**TASK OBJECTIVE**
Within the material below, how many lines carry the word "near"? State only the number.

--------

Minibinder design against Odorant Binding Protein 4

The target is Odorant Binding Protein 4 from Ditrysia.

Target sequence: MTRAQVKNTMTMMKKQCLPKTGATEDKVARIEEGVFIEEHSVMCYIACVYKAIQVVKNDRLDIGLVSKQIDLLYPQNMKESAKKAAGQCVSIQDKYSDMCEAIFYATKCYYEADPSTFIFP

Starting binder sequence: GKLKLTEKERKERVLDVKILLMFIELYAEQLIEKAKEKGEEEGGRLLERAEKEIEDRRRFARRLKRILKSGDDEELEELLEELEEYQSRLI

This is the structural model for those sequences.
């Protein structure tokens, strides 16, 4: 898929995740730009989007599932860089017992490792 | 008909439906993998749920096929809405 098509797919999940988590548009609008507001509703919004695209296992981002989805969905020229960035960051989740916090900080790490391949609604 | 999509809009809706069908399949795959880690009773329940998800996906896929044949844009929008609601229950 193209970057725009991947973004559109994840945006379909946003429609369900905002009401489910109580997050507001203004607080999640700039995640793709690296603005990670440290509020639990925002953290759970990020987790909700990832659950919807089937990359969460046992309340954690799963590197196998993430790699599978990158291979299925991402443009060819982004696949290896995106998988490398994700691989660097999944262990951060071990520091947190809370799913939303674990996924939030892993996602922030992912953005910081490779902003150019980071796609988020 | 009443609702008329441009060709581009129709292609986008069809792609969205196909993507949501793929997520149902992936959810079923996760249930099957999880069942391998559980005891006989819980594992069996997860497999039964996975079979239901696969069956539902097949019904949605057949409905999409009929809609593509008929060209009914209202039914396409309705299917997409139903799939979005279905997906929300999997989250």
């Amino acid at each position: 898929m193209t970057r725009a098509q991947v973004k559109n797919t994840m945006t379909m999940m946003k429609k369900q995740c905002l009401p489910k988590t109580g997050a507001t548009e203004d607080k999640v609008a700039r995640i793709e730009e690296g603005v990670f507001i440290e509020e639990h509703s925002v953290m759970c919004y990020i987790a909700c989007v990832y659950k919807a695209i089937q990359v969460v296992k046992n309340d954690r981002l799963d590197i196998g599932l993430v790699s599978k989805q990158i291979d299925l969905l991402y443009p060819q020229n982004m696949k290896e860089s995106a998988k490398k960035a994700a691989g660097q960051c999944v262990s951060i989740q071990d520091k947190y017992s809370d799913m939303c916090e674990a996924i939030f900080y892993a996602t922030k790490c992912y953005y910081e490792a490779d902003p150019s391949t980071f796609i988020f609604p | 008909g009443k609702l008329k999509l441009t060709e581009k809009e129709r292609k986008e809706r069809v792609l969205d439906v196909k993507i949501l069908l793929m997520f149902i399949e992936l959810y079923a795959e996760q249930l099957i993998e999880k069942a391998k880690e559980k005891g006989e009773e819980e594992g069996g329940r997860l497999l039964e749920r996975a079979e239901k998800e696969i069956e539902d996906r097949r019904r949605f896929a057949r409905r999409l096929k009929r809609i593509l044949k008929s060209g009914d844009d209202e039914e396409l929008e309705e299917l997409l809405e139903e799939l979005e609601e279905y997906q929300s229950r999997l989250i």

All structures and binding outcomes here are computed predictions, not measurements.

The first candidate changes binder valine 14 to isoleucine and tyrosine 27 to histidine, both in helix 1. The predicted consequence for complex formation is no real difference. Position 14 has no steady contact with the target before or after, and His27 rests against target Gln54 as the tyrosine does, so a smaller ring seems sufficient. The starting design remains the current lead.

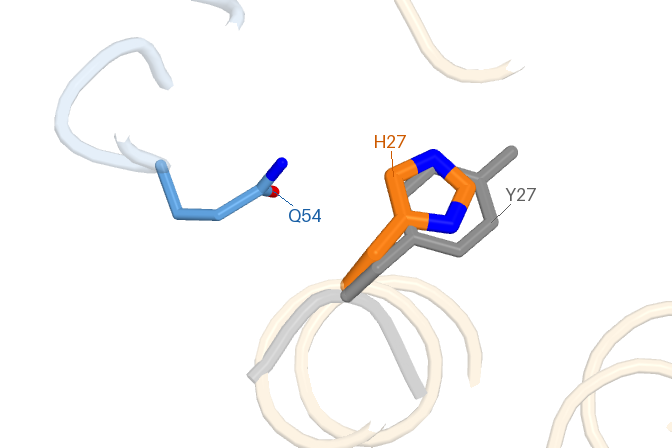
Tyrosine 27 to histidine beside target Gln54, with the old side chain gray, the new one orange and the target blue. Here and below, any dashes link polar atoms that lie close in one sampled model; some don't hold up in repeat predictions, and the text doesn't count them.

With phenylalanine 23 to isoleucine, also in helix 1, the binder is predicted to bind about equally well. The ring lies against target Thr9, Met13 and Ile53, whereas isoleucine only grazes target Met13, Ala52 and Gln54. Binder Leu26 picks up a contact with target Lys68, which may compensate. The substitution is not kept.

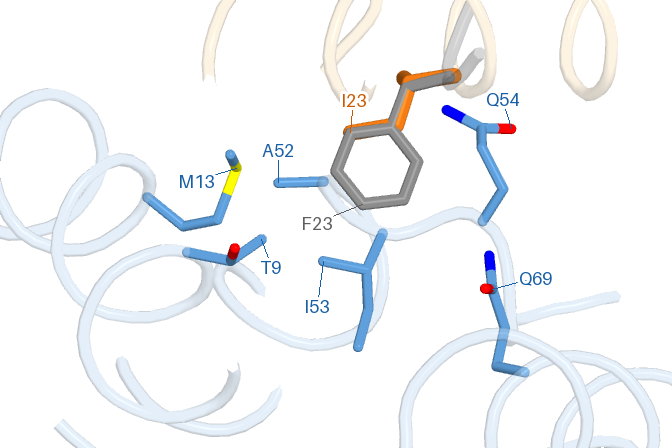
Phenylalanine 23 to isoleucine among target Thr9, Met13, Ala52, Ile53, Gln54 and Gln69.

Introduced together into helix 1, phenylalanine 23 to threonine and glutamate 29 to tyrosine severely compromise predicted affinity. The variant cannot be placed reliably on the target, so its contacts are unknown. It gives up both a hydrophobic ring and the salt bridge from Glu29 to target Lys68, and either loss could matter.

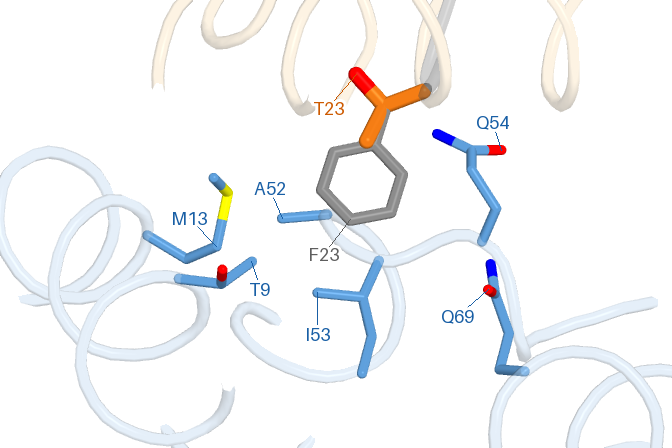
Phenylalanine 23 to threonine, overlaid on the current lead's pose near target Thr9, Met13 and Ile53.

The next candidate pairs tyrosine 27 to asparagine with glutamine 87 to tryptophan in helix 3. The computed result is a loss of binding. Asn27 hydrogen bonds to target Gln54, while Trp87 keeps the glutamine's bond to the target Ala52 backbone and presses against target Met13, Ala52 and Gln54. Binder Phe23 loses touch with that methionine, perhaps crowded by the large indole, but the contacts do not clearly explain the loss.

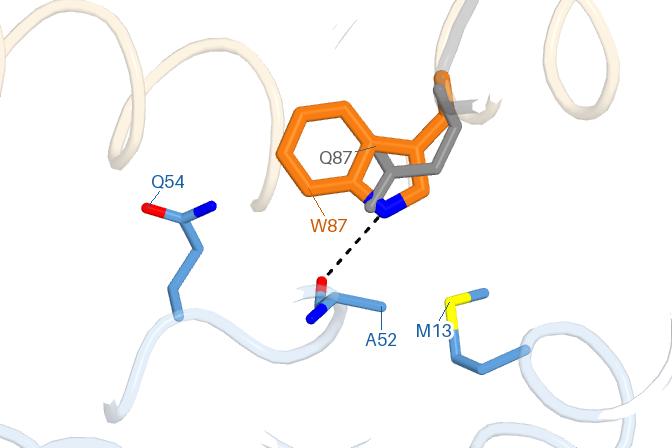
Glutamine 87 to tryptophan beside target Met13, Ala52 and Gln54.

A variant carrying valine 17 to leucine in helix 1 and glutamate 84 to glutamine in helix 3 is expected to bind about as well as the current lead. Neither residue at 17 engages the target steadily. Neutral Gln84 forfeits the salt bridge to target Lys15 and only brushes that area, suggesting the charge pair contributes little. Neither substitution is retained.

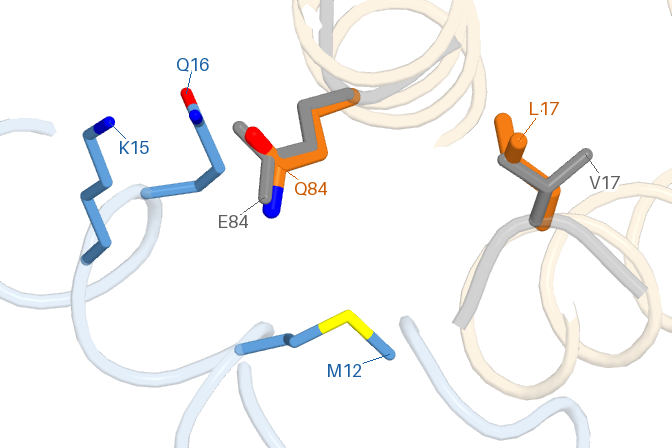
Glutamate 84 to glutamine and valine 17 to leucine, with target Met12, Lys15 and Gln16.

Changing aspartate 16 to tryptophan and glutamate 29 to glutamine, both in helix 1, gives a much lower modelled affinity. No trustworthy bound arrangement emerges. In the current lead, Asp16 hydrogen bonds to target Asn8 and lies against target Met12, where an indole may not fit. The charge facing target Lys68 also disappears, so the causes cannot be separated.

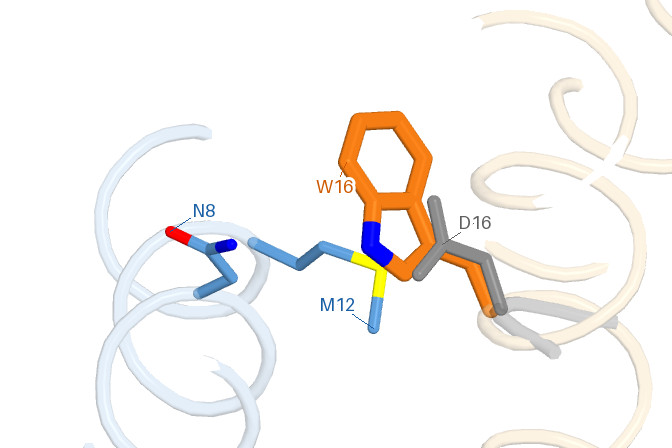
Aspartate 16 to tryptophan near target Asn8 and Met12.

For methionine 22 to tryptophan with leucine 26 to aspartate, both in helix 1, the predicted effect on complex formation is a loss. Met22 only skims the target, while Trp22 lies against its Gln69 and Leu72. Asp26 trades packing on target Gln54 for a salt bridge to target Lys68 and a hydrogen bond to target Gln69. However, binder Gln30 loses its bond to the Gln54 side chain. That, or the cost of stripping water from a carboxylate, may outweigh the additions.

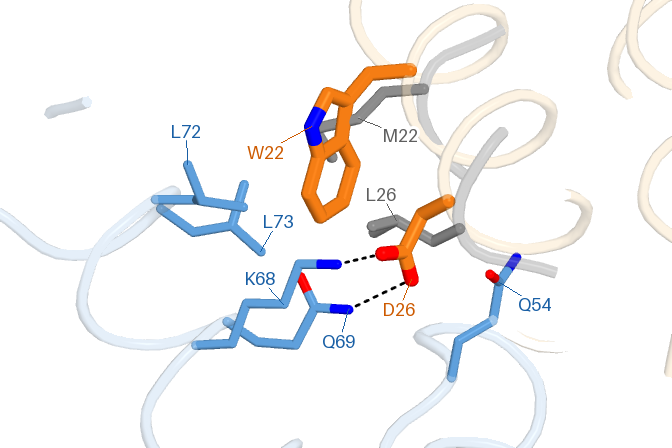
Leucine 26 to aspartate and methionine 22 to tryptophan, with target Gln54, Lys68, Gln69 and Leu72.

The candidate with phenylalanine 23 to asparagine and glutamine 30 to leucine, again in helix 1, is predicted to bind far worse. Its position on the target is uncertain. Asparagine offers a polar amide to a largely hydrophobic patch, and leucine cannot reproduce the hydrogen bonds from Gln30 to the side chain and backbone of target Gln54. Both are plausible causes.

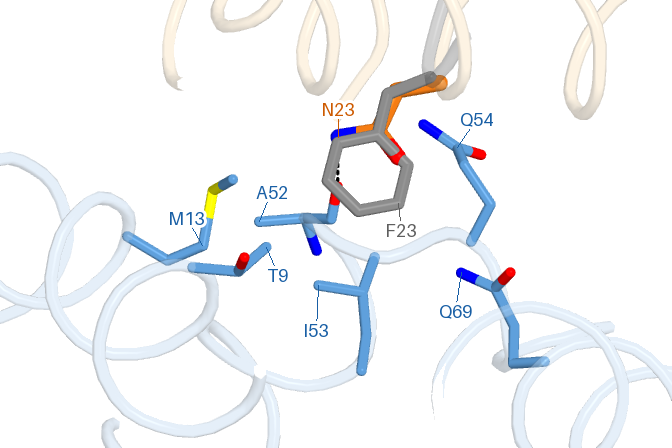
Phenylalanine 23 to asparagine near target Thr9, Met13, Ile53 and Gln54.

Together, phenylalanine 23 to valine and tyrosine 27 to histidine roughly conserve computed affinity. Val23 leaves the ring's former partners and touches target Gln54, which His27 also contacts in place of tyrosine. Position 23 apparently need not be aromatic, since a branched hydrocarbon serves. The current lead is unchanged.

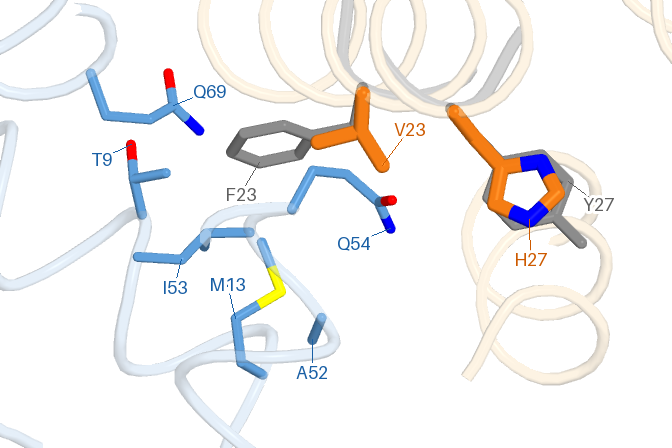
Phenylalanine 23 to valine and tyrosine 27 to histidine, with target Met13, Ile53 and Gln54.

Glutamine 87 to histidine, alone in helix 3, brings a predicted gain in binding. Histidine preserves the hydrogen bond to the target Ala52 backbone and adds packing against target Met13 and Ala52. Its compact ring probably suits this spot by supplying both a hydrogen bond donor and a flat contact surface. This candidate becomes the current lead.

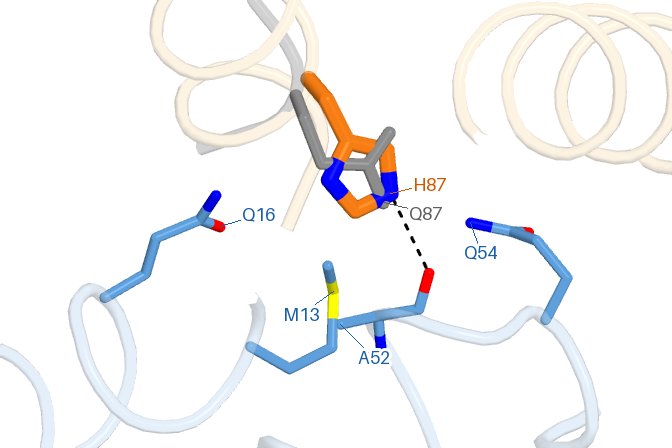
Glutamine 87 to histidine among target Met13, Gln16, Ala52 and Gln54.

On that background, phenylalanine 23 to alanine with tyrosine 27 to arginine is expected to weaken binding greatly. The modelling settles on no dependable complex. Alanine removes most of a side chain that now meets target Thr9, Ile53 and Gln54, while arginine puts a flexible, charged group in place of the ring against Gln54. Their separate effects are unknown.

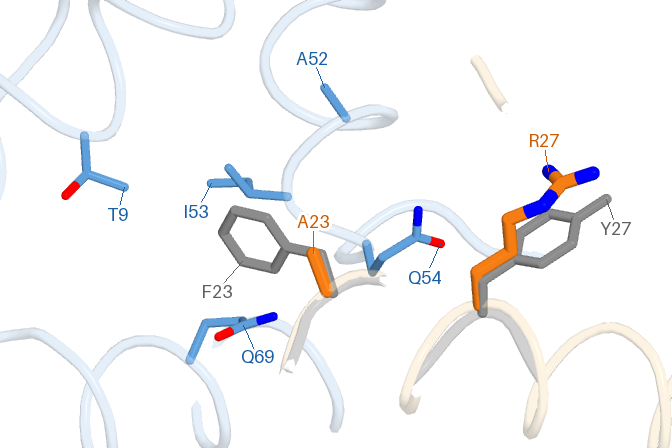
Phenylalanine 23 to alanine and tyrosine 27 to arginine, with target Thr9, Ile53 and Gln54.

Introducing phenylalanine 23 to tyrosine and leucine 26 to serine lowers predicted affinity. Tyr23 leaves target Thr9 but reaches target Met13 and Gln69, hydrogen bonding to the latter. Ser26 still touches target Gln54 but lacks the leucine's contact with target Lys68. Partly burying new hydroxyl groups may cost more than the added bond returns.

--------

**EXERCISE OUTPUT**
3